[Data records]
####################

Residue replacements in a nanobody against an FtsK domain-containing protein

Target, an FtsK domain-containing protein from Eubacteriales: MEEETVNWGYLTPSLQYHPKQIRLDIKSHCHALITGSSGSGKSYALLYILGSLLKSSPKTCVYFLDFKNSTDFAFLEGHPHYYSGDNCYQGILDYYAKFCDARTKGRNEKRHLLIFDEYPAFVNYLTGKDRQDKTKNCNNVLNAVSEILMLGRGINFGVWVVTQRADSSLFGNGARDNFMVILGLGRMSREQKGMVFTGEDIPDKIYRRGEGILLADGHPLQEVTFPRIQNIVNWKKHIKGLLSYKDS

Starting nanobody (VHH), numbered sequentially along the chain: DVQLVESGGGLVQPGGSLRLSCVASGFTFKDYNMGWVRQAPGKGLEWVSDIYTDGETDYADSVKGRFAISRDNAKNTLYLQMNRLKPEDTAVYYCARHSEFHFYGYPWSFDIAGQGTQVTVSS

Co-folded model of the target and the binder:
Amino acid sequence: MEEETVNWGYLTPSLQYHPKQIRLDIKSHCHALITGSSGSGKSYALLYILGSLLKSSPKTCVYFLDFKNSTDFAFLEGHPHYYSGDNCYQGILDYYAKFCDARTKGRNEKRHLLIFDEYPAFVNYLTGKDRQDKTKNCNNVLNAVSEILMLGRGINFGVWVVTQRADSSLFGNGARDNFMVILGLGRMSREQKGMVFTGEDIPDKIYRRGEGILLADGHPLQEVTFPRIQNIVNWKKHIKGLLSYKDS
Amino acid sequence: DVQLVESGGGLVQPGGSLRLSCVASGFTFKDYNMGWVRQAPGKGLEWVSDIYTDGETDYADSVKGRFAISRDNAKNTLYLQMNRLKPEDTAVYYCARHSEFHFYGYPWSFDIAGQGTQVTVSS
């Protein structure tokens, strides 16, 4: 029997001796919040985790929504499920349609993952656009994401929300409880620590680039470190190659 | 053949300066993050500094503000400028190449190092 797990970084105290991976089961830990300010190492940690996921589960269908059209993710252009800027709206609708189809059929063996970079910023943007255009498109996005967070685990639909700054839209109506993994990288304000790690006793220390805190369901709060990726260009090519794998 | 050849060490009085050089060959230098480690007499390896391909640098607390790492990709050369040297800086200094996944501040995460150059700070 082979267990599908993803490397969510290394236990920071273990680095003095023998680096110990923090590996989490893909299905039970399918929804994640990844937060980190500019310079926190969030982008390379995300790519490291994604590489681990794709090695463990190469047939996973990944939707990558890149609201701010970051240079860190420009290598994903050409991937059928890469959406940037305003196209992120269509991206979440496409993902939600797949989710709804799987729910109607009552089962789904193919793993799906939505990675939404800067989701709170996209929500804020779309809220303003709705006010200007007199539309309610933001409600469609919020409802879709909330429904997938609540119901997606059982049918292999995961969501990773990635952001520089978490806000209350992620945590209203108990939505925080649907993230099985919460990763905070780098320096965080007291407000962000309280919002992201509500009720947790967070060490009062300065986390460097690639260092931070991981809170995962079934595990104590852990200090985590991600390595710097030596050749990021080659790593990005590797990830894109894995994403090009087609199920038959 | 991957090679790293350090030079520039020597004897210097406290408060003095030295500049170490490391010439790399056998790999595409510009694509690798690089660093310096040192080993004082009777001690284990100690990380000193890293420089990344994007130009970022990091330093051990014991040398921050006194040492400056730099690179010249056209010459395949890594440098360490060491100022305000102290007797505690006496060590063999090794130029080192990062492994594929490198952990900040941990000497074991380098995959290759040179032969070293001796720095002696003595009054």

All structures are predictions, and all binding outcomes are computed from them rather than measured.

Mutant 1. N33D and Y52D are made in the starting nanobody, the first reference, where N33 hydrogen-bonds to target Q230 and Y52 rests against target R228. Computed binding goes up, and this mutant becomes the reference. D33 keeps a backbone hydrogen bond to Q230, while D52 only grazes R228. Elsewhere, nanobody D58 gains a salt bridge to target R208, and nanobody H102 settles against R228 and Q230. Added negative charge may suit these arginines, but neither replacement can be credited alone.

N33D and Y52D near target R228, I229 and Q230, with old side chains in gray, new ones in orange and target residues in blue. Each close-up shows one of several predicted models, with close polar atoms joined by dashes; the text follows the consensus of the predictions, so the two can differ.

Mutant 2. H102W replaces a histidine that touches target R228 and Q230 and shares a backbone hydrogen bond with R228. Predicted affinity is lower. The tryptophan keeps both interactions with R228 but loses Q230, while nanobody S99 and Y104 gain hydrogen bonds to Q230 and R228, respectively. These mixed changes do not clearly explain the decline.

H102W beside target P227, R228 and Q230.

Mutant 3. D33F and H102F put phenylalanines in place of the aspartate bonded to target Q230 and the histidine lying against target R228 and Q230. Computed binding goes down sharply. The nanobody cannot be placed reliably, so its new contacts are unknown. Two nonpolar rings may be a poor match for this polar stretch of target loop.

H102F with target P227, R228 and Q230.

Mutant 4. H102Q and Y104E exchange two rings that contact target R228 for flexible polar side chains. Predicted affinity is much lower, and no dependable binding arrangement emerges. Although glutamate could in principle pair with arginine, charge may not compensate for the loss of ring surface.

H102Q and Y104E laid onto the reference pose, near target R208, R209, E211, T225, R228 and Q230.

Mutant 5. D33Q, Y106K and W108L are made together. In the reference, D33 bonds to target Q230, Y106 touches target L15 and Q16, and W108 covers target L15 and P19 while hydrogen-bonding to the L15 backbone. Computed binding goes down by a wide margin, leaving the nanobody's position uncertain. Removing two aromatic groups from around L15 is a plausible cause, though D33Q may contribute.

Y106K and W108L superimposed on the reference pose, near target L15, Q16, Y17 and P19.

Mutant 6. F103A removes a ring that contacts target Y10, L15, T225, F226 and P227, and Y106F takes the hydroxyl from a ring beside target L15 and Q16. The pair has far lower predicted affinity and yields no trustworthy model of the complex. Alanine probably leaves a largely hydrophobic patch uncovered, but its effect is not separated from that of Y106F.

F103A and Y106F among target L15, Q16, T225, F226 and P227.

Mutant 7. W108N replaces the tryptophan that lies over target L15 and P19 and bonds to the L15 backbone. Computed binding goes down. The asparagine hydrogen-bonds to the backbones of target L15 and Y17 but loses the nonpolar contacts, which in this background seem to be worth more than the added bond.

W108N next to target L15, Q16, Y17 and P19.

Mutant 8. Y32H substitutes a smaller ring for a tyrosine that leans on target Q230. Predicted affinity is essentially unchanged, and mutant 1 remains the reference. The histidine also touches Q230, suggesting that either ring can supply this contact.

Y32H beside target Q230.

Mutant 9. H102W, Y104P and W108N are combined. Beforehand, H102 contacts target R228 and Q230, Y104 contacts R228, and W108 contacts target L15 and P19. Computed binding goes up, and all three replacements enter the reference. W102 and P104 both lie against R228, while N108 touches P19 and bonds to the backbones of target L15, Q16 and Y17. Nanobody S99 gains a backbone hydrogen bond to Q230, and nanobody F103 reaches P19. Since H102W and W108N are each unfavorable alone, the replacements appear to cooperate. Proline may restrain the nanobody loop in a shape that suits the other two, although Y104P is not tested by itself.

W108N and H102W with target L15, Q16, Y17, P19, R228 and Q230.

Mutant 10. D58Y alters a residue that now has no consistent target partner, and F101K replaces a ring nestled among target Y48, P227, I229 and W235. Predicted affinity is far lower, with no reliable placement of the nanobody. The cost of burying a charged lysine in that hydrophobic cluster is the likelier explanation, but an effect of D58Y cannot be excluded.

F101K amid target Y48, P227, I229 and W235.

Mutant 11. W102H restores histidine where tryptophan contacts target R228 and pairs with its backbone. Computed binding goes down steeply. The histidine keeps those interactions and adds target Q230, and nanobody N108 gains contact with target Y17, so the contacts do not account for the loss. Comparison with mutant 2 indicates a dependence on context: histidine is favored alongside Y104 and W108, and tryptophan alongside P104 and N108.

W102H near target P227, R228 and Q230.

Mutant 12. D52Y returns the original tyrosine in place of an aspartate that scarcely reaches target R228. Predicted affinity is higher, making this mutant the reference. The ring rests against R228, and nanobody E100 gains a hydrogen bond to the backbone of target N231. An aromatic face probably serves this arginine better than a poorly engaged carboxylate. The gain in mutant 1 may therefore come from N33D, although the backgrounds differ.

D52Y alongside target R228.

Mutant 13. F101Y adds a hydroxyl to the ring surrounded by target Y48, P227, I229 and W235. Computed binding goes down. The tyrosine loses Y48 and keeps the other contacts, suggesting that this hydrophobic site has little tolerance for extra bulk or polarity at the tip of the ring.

####################

**Required action:** Among the records, find each line where the word "pose" occurs, and copy it.

**Worked solution:**
H102Q and Y104E laid onto the reference pose, near target R208, R209, E211, T225, R228 and Q230.
Y106K and W108L superimposed on the reference pose, near target L15, Q16, Y17 and P19.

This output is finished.